@VladimiroFF I’m not aware that VP8 would “see” or acknowledge an integrated GPU? Maybe someone could put me right on this. However, I’ve done some research for you and this is one old GPU, and I’m assuming it’s rather a RIZEN and not a RISEN? Please read the following and consider what you want to do next? It would appear from the DATA that your 2200 has gone into the grey area of render times.
You still have not tell us what program you are using, but you can answer your question yourself as follows:
Install and use the latest drivers for your AMD Ryzen 3 2200G and test it on your program. If you don't have Vegas Pro 16 as the program, you can use and try the trial of the program for 30 days.
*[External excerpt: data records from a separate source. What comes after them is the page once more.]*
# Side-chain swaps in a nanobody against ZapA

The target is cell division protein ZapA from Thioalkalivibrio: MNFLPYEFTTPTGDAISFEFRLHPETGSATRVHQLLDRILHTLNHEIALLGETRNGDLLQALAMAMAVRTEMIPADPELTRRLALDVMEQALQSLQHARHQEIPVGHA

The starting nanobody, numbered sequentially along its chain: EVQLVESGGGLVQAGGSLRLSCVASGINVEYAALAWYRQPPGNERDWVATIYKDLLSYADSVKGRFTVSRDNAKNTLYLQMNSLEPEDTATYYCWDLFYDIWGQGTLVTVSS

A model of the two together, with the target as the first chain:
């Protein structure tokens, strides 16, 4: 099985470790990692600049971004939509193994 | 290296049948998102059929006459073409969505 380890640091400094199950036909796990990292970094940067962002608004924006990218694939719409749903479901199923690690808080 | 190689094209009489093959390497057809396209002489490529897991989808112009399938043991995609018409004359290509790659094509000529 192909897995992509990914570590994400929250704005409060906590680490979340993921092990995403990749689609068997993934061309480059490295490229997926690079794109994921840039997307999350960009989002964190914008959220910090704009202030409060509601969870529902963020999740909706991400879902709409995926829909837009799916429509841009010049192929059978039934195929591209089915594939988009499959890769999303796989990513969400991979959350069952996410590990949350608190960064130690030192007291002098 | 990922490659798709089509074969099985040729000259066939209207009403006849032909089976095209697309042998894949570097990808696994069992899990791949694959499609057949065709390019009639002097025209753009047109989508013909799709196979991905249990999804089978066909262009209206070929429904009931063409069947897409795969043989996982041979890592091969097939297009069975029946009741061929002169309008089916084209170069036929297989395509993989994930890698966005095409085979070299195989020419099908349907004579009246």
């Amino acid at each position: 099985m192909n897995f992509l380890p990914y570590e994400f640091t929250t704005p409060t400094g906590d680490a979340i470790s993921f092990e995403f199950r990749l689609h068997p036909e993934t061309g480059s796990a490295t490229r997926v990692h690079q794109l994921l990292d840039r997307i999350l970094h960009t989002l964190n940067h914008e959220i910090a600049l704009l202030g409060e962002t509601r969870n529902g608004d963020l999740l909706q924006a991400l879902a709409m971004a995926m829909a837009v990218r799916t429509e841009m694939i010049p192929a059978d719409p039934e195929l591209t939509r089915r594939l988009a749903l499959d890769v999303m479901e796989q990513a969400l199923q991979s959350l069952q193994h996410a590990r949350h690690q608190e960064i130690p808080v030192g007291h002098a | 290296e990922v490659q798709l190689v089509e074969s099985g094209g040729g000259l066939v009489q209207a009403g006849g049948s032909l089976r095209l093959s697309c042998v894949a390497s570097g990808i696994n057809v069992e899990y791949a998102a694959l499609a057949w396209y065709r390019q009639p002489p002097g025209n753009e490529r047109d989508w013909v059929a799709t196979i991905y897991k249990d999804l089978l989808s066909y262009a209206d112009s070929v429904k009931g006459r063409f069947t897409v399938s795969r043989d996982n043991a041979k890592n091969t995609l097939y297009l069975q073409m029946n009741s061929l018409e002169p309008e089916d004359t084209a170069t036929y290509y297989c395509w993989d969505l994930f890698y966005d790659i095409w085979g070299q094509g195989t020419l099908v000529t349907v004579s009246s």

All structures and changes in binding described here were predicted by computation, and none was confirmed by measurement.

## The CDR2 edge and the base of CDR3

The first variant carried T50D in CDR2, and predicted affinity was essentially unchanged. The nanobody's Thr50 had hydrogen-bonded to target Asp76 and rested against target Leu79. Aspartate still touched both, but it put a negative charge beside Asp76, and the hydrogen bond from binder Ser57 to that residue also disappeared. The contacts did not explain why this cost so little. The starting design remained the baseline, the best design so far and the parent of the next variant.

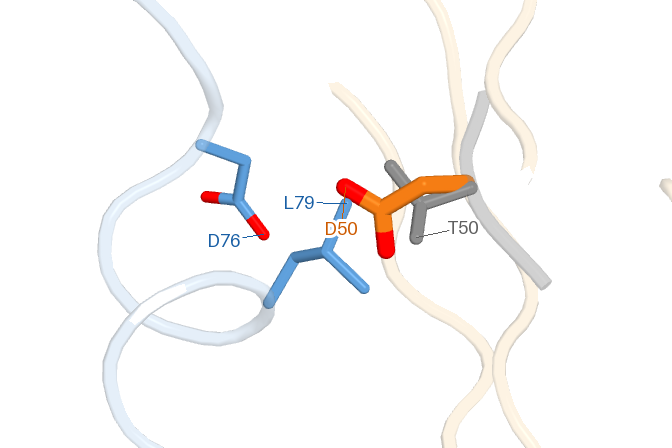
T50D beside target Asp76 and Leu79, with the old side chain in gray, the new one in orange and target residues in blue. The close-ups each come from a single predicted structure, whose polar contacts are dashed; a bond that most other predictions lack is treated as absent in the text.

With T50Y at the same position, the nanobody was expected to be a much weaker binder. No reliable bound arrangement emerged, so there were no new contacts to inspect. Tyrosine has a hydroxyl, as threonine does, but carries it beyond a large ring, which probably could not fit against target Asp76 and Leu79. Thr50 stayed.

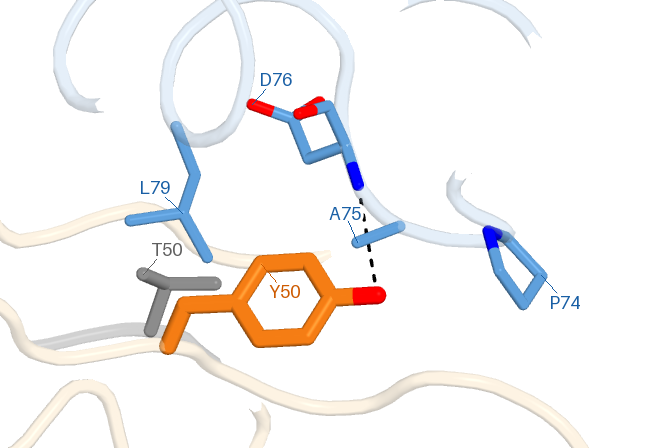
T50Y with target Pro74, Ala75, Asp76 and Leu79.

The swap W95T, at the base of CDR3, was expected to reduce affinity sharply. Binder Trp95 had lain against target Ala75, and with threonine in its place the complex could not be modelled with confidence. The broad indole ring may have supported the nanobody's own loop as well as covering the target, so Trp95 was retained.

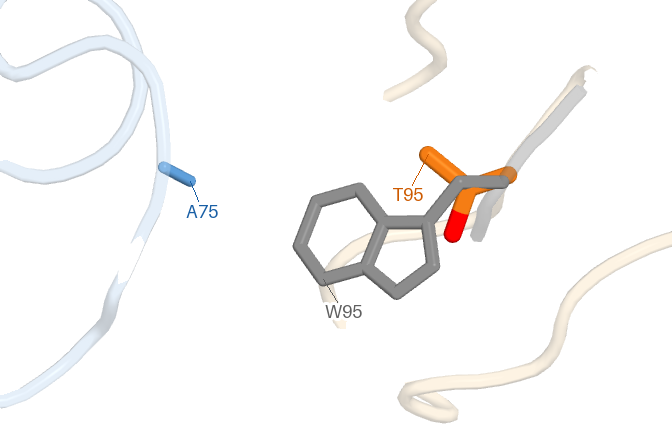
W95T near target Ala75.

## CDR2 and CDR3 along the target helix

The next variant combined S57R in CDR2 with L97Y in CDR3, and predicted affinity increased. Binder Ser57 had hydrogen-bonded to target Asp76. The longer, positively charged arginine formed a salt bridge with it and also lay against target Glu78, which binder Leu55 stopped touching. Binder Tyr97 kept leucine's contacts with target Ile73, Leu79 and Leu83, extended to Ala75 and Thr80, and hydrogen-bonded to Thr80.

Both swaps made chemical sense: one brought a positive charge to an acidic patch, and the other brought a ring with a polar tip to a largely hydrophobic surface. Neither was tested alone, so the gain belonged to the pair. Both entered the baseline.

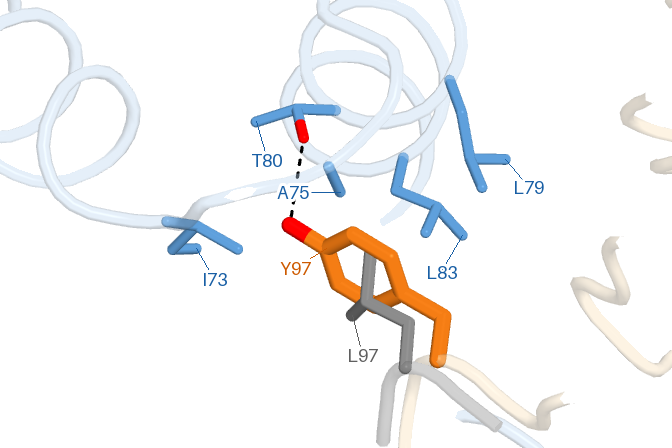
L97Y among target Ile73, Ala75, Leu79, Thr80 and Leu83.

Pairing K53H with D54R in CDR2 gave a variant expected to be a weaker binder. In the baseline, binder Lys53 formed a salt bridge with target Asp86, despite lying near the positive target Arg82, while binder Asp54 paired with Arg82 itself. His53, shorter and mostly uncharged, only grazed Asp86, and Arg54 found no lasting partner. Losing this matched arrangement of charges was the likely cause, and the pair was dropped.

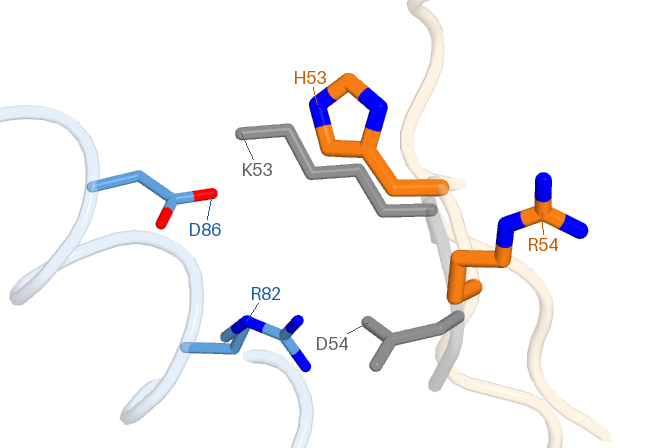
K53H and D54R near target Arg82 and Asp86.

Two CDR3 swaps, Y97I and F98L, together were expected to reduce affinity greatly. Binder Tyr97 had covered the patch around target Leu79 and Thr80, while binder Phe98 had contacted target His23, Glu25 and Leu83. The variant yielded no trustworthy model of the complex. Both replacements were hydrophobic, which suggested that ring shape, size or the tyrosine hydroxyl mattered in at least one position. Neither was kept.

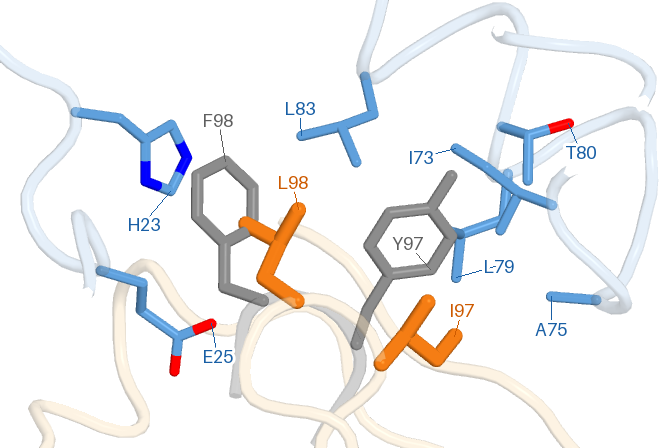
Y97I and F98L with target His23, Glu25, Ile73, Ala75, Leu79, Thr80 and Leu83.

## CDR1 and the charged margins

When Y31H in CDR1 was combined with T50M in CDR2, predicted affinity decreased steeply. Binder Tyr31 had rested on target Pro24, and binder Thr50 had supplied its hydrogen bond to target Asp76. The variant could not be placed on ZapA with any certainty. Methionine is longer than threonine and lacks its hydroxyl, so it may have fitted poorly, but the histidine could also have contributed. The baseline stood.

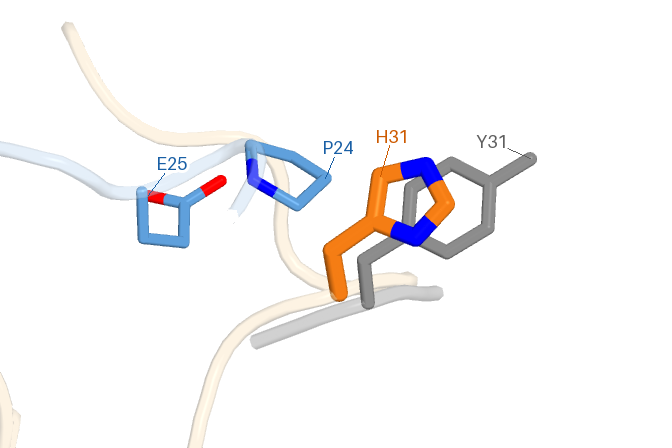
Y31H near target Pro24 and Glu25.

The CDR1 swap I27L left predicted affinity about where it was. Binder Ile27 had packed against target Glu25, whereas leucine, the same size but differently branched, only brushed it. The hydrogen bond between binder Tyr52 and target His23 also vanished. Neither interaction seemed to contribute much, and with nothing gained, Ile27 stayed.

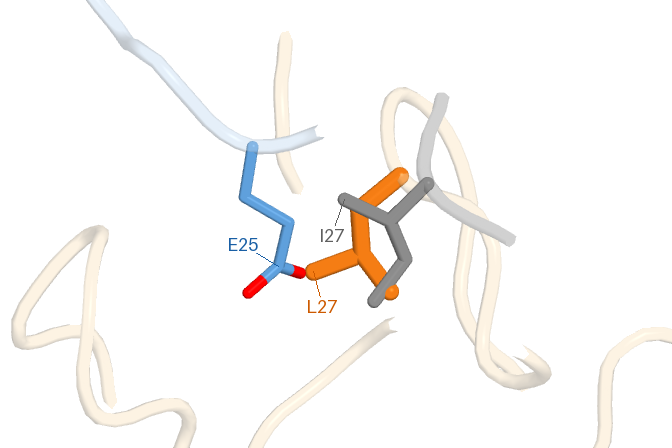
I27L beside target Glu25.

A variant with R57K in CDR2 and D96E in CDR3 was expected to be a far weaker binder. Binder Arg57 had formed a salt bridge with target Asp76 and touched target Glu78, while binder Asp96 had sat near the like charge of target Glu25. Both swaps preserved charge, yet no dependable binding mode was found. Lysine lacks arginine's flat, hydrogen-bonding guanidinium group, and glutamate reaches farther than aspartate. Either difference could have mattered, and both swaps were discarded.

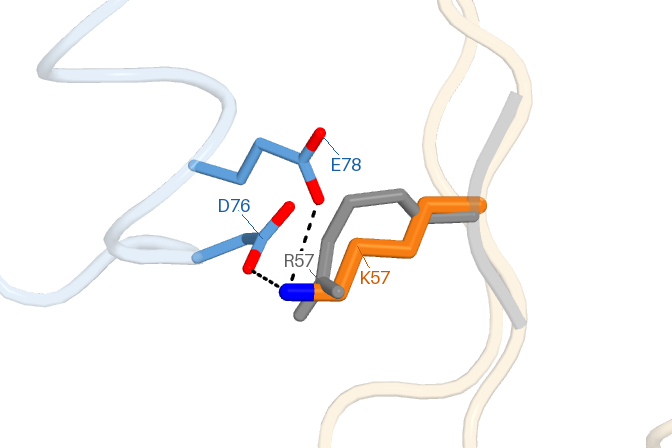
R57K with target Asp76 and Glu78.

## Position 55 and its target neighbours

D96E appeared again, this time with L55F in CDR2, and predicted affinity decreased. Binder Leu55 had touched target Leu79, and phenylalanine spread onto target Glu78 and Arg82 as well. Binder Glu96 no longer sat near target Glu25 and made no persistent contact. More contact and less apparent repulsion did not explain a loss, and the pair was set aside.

I've got a Ryzen 2200G-based system and using Vegas Pro 16 I've had no problems enabling GPU acceleration on the integrated Vega 8 APU/GPU - it's basically a full-featured Radeon GPU (broadly equivalent to a RX550 at 2GB RAM). It should show up in the options menu as "Advanced Microprocessor Devices" under the GPU acceleration options on the "Display" tab or something similar (I'm not by my PC at the moment so can't remember the exact term Vegas uses - perhaps someone could give the exact terms?).
For the Ryzen 2200G, though, you'll probably want to ensure that you've set the integrated graphics framebuffer in your BIOS or UEFI to use either 1GB or 2GB of memory as the default/auto options are pretty low and maybe Vegas Pro doesn't recognise the "graphics card" if it's too low memory?
For info, the Ryzen chips are very sensitive to RAM speeds, so you can massively improve the performance of the Vega 8 APU/GPU in the Ryzen 2200G by using fast DDR4 RAM (e.g. 3200MHz or even higher), and having 16+ GB of RAM is best to allow for 2GB of graphics memory without limiting the amount of memory available to Vegas Pro (or any other application) as most things want at least 8GB of RAM these days.